INFORMATION:
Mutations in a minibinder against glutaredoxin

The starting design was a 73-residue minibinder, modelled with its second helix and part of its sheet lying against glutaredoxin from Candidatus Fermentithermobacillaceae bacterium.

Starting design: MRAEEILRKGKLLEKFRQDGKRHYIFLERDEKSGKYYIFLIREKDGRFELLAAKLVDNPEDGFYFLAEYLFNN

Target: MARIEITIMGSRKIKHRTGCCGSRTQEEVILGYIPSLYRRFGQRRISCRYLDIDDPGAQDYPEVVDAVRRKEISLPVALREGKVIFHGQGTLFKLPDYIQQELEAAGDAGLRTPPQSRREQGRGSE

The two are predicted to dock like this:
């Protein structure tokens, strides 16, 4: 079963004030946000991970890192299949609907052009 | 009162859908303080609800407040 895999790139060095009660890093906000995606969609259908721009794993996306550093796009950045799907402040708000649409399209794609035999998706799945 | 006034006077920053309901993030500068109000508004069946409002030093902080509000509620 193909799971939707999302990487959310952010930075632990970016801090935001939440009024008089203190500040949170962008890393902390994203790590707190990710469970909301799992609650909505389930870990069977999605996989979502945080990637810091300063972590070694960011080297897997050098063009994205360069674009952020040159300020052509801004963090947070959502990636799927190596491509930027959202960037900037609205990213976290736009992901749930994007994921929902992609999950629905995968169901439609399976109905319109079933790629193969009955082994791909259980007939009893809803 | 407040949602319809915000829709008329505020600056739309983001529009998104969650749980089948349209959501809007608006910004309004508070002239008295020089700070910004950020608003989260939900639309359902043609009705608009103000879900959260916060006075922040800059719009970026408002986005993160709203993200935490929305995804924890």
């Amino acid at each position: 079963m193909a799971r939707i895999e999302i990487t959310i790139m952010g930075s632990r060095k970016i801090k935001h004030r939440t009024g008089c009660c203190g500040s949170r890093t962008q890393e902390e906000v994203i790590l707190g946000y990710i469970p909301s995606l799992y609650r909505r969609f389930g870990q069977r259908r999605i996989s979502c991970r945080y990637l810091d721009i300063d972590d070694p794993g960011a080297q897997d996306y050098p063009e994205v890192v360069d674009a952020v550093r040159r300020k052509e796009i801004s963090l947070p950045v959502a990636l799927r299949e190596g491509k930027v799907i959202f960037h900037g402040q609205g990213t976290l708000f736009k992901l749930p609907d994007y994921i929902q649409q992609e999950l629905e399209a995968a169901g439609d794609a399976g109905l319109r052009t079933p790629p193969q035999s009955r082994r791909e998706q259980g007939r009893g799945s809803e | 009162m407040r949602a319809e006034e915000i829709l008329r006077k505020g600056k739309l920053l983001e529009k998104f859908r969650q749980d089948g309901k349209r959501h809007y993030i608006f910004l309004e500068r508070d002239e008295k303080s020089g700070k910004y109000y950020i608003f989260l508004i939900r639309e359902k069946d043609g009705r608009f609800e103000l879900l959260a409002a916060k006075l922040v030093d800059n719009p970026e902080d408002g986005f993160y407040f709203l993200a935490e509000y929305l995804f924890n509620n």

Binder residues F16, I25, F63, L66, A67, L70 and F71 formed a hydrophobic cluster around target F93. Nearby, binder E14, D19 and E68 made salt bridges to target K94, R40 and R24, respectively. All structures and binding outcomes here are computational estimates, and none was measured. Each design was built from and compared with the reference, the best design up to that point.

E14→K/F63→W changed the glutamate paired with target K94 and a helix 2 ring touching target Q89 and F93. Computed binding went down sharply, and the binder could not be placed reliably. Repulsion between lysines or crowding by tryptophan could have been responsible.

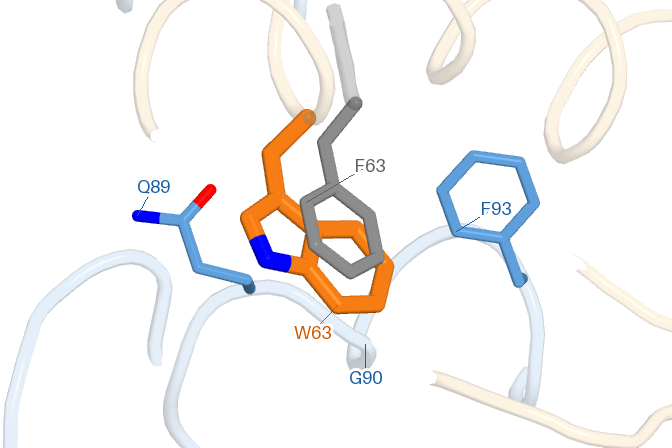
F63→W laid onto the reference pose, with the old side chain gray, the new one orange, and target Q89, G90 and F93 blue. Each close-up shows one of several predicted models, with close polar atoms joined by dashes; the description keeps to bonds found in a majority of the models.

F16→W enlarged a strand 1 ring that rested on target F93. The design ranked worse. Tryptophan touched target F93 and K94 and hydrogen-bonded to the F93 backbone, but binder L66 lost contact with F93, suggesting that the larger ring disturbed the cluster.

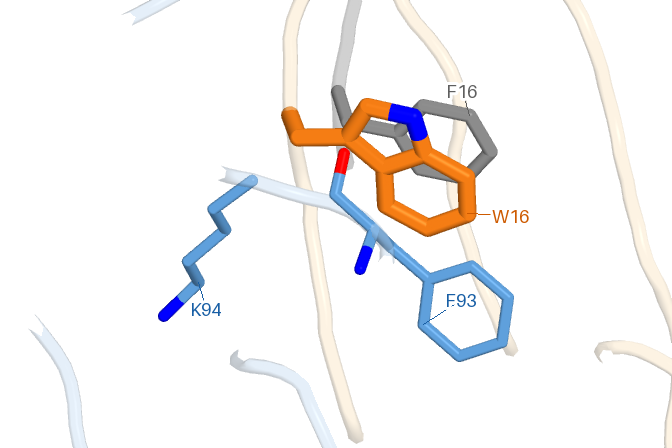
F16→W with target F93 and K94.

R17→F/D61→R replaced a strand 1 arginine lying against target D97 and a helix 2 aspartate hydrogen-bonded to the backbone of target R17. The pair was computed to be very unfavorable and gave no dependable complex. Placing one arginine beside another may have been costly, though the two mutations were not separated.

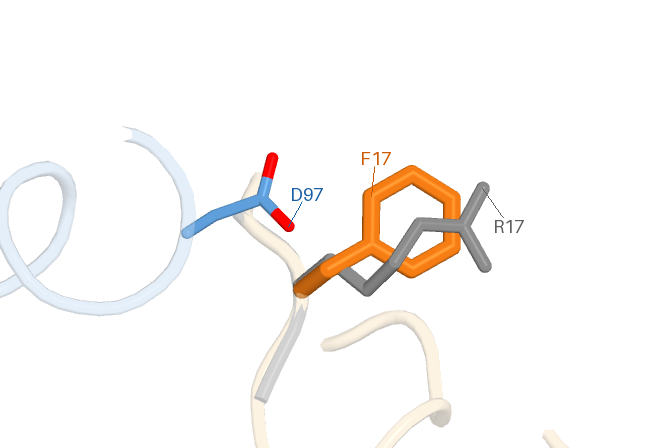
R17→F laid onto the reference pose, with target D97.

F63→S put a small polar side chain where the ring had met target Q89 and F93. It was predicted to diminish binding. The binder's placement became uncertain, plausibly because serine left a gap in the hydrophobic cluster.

WHAT THE TASK REQUIRES:
Starting at the line above that contains "F16→W enlarged a", transcribe every line exactly through the line that contains "F16→W with target F93 and K94.", including that last one, and skip the pictures.

RESPONSE BELOW:
F16→W enlarged a strand 1 ring that rested on target F93. The design ranked worse. Tryptophan touched target F93 and K94 and hydrogen-bonded to the F93 backbone, but binder L66 lost contact with F93, suggesting that the larger ring disturbed the cluster.

F16→W with target F93 and K94.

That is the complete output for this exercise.